Electrochemiluminescence responses achieved from Datura plant material and relevant interferences. (a) ECL responses obtained after mechanical application of mature Datura leaf (green), young Datura leaf (purple), and tomato leaf (blue) onto [Ru(bpy)₃]²⁺-modified electrode and (b) Maximum ECL responses observed from different species naturally found within the herbal material of the solanaceous plant family. The dotted line represents the established threshold signal. Adapted from Ref. [19] with permission from American Chemical Society, Copyright 2019.

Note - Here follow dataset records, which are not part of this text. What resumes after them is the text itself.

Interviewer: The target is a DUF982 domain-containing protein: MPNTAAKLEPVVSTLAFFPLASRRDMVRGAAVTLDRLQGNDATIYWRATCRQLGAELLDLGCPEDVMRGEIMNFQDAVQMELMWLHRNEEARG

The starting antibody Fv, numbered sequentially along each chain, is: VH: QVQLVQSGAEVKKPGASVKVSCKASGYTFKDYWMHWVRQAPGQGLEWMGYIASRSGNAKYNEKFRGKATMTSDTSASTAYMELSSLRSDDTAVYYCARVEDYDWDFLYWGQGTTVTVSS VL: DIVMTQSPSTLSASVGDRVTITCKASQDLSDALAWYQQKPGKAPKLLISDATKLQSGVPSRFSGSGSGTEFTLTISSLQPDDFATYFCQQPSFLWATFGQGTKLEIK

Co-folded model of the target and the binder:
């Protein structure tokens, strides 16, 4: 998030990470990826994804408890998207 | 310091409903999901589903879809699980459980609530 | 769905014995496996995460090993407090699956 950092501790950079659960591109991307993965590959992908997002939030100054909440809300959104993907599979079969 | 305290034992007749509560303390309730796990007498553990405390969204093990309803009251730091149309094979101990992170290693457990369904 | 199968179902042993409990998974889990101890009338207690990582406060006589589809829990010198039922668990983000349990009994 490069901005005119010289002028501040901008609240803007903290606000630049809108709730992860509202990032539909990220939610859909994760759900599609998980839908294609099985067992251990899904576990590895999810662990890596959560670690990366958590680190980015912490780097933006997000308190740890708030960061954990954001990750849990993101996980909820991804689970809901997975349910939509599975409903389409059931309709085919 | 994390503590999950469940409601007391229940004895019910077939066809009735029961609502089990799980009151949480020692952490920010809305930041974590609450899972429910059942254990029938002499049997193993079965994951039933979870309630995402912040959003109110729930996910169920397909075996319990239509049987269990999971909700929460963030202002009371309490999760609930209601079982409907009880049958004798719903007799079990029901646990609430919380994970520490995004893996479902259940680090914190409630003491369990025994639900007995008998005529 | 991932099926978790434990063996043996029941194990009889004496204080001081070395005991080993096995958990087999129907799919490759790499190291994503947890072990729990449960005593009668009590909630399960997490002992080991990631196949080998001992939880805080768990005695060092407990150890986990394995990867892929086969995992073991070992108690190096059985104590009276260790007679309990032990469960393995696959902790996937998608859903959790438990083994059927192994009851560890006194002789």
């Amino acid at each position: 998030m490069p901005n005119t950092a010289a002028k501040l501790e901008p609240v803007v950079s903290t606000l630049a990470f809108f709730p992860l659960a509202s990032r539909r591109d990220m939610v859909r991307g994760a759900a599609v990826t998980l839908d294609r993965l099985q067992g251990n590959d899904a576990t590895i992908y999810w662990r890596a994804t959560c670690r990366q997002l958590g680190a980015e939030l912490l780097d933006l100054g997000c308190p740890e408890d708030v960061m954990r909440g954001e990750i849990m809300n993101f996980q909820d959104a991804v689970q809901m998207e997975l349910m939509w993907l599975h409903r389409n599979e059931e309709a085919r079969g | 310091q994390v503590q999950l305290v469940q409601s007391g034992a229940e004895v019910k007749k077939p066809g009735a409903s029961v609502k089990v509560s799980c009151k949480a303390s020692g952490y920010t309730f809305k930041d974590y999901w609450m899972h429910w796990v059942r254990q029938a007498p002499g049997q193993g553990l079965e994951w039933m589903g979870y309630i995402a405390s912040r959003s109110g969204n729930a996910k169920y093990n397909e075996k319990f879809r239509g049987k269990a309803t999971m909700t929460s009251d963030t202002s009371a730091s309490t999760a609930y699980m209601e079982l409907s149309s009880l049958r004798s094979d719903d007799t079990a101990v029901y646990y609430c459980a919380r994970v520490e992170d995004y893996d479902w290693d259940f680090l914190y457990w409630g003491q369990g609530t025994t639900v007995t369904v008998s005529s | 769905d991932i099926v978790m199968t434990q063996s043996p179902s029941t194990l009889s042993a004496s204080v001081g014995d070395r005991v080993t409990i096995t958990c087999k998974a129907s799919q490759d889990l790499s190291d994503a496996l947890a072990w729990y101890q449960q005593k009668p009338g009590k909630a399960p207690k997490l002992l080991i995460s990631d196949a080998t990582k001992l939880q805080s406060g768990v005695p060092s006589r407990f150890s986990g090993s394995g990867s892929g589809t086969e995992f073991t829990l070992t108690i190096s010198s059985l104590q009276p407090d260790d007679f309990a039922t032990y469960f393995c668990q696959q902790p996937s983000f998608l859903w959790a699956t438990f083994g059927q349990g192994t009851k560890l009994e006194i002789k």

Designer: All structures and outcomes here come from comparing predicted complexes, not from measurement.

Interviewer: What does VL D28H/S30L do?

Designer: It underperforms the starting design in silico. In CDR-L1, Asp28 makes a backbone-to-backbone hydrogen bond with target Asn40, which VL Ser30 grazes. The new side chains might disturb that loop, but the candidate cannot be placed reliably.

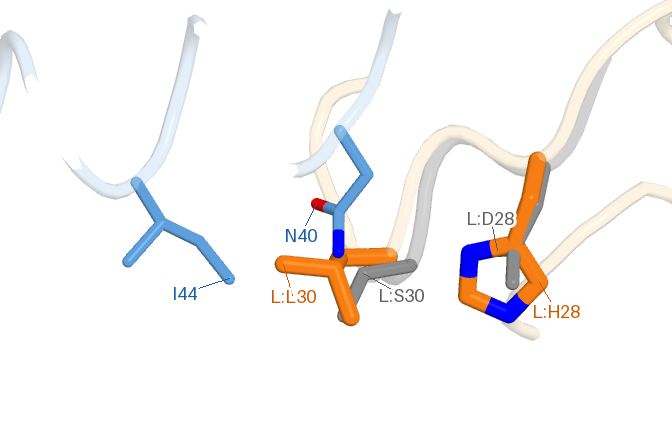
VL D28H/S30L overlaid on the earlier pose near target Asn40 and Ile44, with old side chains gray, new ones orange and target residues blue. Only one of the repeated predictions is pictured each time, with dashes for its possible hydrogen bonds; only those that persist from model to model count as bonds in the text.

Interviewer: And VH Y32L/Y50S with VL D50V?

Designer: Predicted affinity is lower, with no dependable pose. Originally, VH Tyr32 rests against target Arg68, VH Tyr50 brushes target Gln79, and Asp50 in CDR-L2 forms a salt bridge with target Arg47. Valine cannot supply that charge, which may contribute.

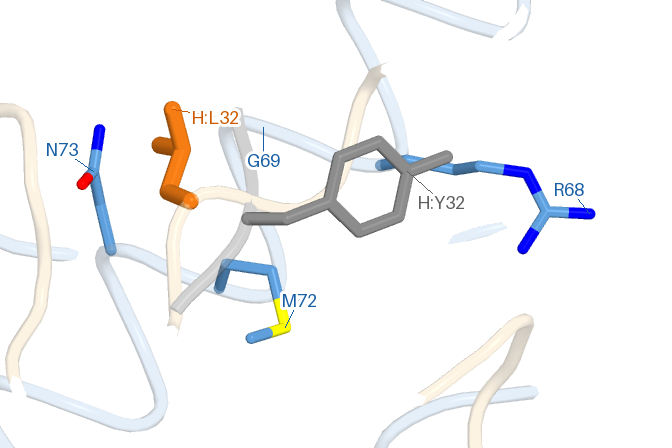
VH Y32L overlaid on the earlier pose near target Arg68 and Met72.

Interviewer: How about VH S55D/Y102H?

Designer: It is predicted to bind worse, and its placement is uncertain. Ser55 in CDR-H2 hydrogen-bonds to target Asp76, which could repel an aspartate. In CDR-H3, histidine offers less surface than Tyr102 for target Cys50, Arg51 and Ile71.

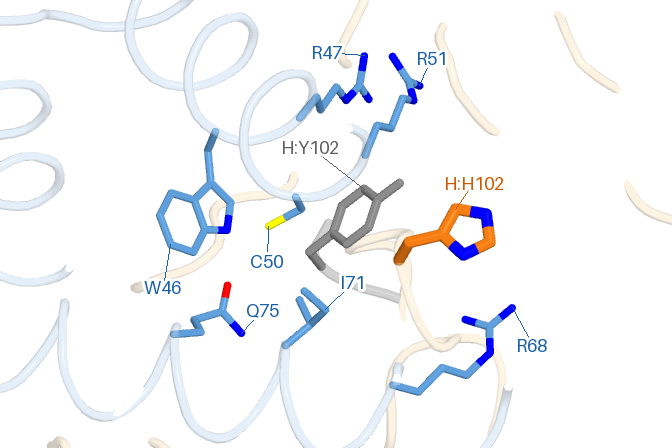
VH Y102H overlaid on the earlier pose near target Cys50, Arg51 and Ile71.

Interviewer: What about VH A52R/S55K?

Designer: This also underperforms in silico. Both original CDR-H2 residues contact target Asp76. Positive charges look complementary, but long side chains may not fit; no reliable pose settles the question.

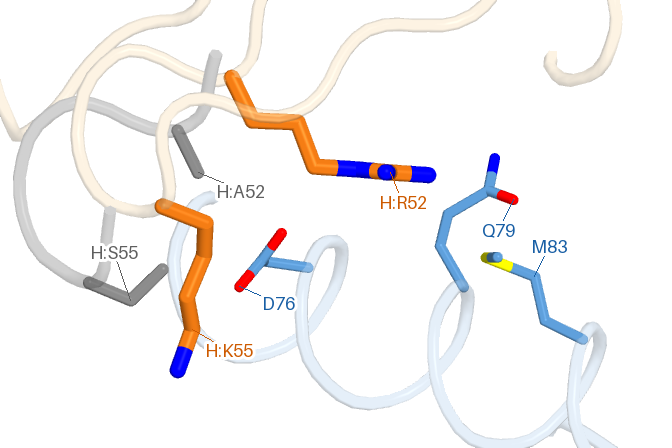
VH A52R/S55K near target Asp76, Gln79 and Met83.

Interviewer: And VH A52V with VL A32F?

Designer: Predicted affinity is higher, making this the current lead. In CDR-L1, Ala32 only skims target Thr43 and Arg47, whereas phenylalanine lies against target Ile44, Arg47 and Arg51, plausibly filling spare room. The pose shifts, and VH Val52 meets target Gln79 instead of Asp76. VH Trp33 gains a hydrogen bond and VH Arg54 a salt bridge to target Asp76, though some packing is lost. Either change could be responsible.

Of course, samples containing NPS will not only take the form of herbal material and commercial beverages, and thus consideration must be given to a wide range of alternative matrix. These may include but are not limited to biological fluids or solid samples. Biological fluids provide their own set of unique challenges, with the possibility for false negatives heightened. As such, a wide and varied study must be performed to establish potential interference from non-controlled substances (for example caffeine) or naturally occurring species (including urea) which may be present within a person’s serum, blood, saliva, urine or sweat. Although we have made initial progress in this regard with simulated matrices or pooled serum [18, 21] it is inevitable before any screening could be performed upon biological samples that a controlled clinical study would be necessary. Particularly considering the known suitable co-reactants likely found within these matrices including caffeine [66], naturally occurring amino acids or similar biological components [67], [68], [69], [70] and nicotine [15, 71, 72].

Conclusion

Despite the clear challenges which remain the road toward employment of electrochemical sensors for NPS identification via screening methodologies has made significant progress in the past decade. Indeed, a variety of NPS classes possess the necessary functionalities which make them compatible with electrochemical sensors, a trait only heightened by the flexibility offered by the versatile construction of these sensors. What’s more unlike its more widely accepted counterparts, the systems required to perform at sight screening for substances are now commercially available at lower cost. Indeed, in house potentiostats and those based upon smart phone devices are rising in popularity amongst the academic community but a reliable and financially viable source will be needed should the transition into the forensic field take place, a criterion currently met by a number of commercial suppliers. Some even offer smart phone compatible instruments with in-app software which exploit the portability these academic smartphone devices offer. Electrochemistry, whether traditional or ECL does offer a viable solution to a number of the concerns when screening for NPS, in particular it stratifies the ability to specify between different NPS classes but can still handle the variation of structures within these that the colorimetric tests currently can’t. However, this does not mean they are ready to be fully implemented to this end. Further research is required, particularly in regard to establishing a database of matrix effects, whether this be for ECL or traditional electrochemistry or indeed both. Establishing such a database is the greatest challenge restricting the mass employment of electrochemical sensors toward NPS screening but also once addressed has the potential to cement these sensors for this end within the forensic field.